Stored data
______
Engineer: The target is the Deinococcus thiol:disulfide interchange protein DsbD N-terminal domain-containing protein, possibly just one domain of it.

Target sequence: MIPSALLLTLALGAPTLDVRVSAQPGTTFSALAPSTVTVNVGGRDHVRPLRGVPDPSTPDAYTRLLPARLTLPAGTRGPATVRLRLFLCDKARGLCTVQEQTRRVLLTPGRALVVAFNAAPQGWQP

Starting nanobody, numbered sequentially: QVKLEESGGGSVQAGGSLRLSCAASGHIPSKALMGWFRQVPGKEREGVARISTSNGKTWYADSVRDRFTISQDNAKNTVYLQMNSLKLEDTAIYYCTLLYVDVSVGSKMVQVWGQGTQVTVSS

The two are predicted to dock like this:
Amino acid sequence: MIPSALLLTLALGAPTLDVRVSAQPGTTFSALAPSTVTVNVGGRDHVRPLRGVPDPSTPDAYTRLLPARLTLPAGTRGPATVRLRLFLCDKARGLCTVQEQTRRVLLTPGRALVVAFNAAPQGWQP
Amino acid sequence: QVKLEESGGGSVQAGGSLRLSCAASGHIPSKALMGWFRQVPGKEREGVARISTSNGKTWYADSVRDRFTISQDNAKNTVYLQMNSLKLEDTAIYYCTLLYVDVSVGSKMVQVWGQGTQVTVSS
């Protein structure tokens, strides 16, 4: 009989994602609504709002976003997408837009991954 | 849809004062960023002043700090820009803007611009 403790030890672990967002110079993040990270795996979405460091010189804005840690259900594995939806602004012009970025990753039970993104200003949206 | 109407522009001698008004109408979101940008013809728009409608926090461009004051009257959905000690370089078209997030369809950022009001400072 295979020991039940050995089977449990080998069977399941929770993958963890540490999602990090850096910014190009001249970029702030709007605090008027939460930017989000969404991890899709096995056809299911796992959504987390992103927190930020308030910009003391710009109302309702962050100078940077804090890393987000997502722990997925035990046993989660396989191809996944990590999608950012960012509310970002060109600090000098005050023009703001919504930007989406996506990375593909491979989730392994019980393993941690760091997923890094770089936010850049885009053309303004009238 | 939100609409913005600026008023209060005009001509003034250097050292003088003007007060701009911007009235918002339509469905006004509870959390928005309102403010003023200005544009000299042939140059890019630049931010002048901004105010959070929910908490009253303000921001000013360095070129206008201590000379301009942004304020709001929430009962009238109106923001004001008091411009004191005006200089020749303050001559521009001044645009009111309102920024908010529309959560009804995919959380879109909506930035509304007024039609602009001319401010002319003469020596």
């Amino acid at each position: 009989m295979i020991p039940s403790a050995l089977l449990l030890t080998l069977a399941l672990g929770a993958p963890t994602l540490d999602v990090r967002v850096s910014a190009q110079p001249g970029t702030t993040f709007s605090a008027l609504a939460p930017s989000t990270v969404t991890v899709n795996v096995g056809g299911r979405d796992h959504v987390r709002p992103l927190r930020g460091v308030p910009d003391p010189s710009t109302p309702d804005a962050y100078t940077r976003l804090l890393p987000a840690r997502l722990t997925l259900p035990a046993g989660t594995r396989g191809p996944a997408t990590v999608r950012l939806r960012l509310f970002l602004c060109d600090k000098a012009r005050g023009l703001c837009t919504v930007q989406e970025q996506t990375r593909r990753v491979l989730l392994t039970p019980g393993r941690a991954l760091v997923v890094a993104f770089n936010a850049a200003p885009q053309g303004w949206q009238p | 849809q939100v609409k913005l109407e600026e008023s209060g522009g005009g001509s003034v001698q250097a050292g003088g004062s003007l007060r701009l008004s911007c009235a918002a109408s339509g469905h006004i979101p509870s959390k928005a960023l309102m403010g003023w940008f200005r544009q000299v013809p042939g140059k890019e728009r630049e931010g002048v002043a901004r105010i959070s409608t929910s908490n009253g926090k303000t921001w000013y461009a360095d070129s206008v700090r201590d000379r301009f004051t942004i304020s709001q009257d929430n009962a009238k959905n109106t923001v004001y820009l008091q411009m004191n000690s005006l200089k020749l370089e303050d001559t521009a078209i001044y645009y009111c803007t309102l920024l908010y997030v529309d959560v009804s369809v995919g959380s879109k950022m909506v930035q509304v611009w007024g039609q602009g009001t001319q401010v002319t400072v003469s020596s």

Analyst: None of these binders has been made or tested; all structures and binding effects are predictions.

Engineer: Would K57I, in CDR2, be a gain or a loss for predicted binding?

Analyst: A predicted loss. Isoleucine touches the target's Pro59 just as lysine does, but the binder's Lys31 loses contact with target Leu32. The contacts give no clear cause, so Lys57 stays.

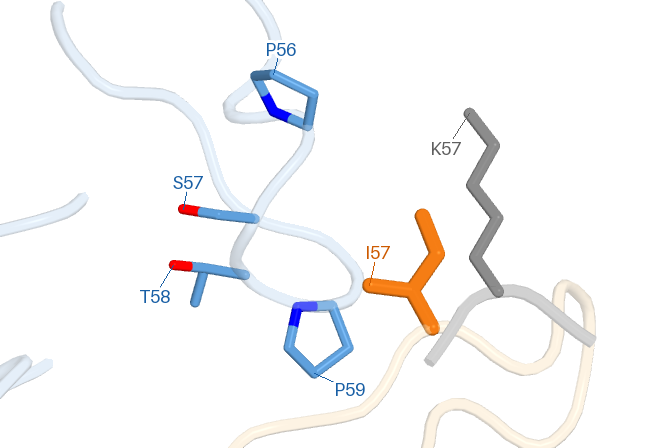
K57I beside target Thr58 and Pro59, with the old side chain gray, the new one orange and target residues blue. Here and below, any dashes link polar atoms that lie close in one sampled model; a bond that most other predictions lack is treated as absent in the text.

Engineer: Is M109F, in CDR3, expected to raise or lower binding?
______
◆ Task prompt
Every line of the records that includes the word "QVKLEESGGGSVQAGGSLRLSCAASGHIPSKALMGWFRQVPGKEREGVARISTSNGKTWYADSVRDRFTISQDNAKNTVYLQMNSLKLEDTAIYYCTLLYVDVSVGSKMVQVWGQGTQVTVSS" should be gathered.

◆ Answer to this problem
Starting nanobody, numbered sequentially: QVKLEESGGGSVQAGGSLRLSCAASGHIPSKALMGWFRQVPGKEREGVARISTSNGKTWYADSVRDRFTISQDNAKNTVYLQMNSLKLEDTAIYYCTLLYVDVSVGSKMVQVWGQGTQVTVSS
Amino acid sequence: QVKLEESGGGSVQAGGSLRLSCAASGHIPSKALMGWFRQVPGKEREGVARISTSNGKTWYADSVRDRFTISQDNAKNTVYLQMNSLKLEDTAIYYCTLLYVDVSVGSKMVQVWGQGTQVTVSS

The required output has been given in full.